I think they've been in some other projects together as well.
 
This is like the second apocalypse for Graham Greene. He was also in "Defiance" which also I think was a video game before it was a show or during the time it was a show if I recall.
 
Is it weird that despite having seen Graham Greene in a bunch of stuff, and knowing 'Dances with Wolves' is probably his most recognisable role, my brain always gravitates to "oh yeah, that cop in 'Die Hard With A Vengeance'!" before anything else?
 
For me it is still "Dances with the Wolves" or has been. I think that has changed though because of "Yellowstone."
 
Yeah, if you watch the Inside the Episode, they specifically talk about how they wanted to turn this group into something deeper than the generic bad guys they were in the game.
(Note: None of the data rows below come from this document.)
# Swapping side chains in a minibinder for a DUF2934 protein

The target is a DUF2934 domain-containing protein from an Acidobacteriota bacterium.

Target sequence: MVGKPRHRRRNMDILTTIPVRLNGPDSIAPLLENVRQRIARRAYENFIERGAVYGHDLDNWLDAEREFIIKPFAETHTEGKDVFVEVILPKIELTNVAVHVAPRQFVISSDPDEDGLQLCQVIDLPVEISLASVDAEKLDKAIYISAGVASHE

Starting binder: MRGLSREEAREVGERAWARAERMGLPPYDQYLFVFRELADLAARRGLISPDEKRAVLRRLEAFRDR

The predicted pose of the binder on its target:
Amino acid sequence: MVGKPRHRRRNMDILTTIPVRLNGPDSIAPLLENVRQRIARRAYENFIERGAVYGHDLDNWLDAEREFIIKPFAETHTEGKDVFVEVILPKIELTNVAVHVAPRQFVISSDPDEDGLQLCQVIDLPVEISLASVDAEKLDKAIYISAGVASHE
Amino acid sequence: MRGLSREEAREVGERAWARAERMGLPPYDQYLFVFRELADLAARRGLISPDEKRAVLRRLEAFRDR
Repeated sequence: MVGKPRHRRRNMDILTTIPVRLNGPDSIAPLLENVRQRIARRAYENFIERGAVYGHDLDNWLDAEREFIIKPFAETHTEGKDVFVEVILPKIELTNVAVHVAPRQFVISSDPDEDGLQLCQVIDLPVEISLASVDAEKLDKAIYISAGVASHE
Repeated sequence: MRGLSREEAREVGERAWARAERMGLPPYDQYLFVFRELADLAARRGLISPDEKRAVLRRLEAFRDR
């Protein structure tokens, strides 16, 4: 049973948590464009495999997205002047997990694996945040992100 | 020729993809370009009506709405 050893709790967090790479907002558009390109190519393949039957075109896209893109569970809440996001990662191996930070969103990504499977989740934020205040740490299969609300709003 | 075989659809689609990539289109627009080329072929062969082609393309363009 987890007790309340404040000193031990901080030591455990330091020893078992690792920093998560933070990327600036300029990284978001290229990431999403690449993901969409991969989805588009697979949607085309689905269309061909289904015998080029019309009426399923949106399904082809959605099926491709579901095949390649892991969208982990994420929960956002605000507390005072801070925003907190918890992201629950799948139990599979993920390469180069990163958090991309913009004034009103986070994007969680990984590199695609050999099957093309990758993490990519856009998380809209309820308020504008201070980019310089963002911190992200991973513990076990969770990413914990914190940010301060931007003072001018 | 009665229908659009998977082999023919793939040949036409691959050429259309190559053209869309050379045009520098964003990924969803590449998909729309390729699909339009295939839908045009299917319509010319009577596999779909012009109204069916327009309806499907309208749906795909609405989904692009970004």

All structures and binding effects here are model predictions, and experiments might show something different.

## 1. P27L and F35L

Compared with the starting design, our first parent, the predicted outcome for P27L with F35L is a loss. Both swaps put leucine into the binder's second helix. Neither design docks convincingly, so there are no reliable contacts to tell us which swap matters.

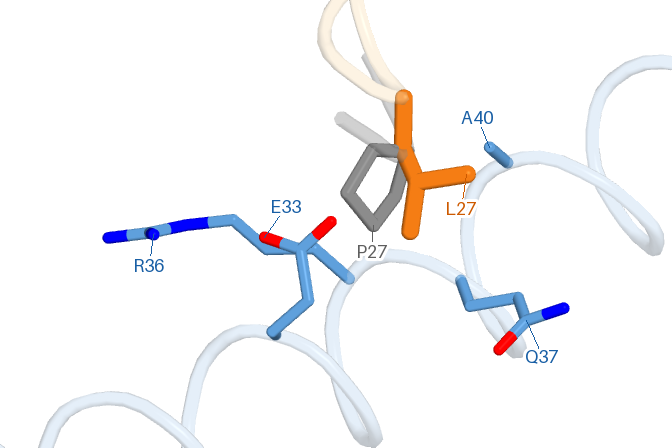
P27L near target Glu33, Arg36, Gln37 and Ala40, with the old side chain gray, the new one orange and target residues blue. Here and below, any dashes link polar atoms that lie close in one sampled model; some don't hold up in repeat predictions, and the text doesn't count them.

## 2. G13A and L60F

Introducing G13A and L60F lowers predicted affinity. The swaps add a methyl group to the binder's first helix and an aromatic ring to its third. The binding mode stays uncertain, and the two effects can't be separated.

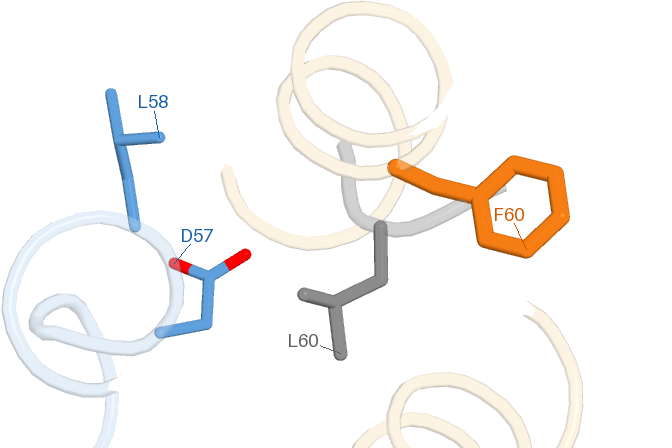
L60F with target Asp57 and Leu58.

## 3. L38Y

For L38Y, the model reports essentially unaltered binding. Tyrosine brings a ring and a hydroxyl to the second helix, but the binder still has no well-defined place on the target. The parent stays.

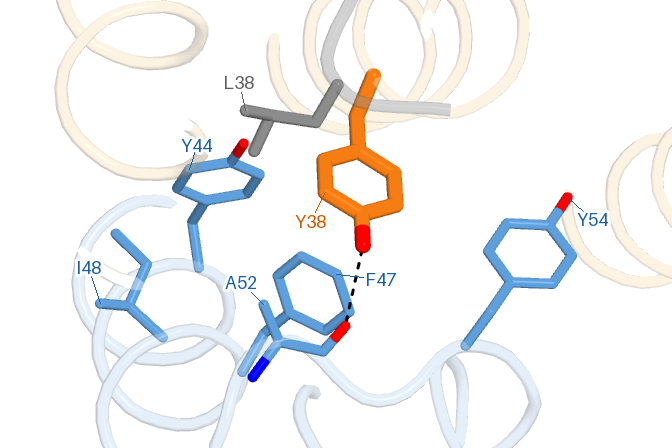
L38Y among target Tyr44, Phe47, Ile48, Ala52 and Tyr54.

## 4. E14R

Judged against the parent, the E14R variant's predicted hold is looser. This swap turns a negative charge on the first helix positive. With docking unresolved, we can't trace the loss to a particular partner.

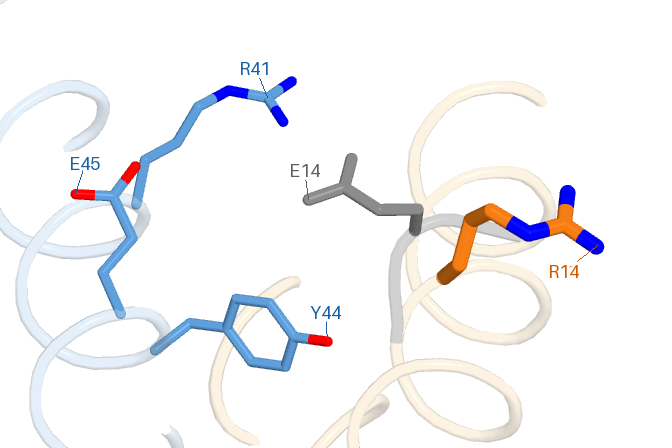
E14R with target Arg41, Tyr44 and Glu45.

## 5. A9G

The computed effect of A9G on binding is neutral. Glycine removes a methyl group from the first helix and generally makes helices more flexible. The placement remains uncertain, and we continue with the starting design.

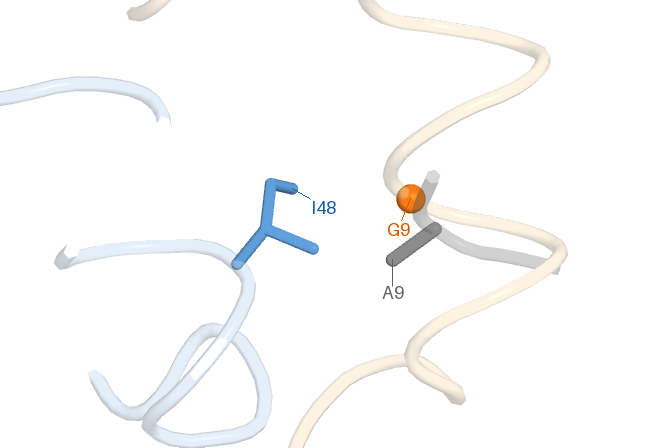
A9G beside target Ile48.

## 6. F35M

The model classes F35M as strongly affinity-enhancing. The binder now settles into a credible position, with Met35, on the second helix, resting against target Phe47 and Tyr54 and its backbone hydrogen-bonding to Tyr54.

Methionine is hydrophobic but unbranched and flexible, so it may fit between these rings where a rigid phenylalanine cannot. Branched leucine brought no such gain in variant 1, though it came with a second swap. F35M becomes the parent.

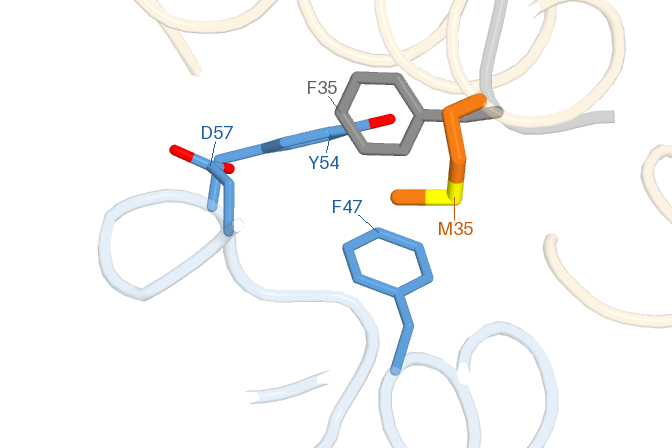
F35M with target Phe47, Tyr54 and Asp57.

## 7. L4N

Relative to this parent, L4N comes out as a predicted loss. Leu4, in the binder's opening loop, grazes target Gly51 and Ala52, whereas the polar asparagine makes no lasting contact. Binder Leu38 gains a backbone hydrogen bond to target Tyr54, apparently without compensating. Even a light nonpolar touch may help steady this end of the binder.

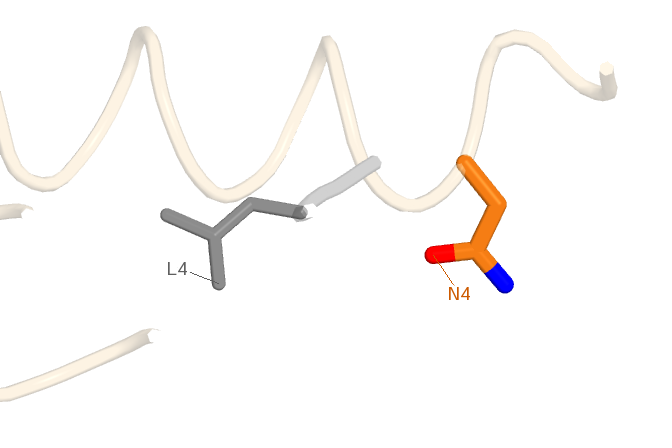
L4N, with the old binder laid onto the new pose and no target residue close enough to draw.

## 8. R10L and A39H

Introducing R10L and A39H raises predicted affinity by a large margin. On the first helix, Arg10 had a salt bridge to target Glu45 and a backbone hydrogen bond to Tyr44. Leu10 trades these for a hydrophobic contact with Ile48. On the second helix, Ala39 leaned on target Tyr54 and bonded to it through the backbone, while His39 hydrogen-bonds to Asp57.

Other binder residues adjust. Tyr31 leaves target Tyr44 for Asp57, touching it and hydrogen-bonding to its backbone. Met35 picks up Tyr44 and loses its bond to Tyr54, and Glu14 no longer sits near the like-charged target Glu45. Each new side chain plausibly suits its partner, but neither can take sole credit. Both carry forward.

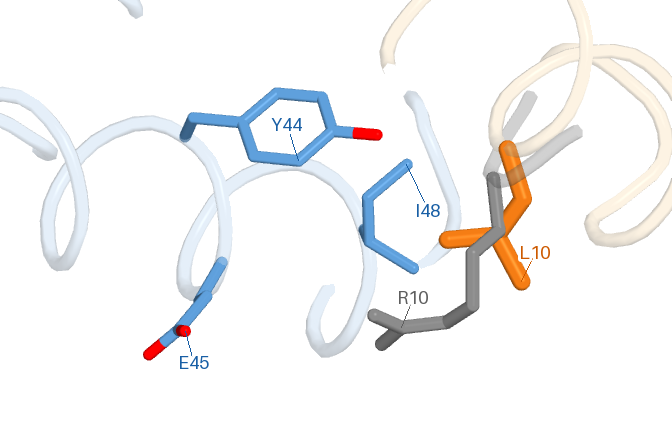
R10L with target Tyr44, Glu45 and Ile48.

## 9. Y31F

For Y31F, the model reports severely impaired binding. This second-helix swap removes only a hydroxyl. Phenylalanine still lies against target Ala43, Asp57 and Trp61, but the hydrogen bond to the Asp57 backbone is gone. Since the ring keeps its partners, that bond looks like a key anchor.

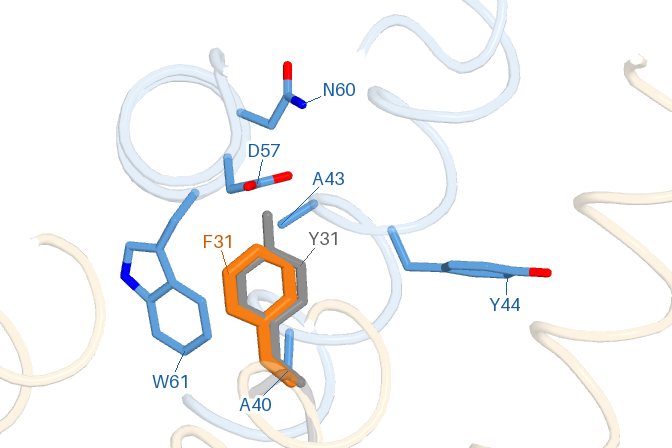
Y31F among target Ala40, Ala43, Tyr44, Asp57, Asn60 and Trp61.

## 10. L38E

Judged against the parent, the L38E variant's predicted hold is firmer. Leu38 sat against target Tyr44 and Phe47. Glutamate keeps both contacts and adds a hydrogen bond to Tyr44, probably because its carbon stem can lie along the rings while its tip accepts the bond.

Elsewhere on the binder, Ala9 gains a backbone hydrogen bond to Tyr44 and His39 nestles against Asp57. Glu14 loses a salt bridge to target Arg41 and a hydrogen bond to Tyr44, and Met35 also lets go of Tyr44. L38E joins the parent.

One thing that stood out to me in it was also Neil Druckman saying he loves to flesh out the villains, and my first thought was that he really took that to an extreme with The Last of Us Part II.

It's FEDRA, and it's pretty likely FED is short federal, so that would seem to indicate it's country wide, not just one city.
I really liked how this one started the build the Ellie/Joel relationship, Bella Ramsay and Pedro Pescale really did a great job here.
I've only seen Melanie Lynsky in Two and a Half Men before this, so this kind of role for me to see her in.
It's Federal Disaster Response Agency.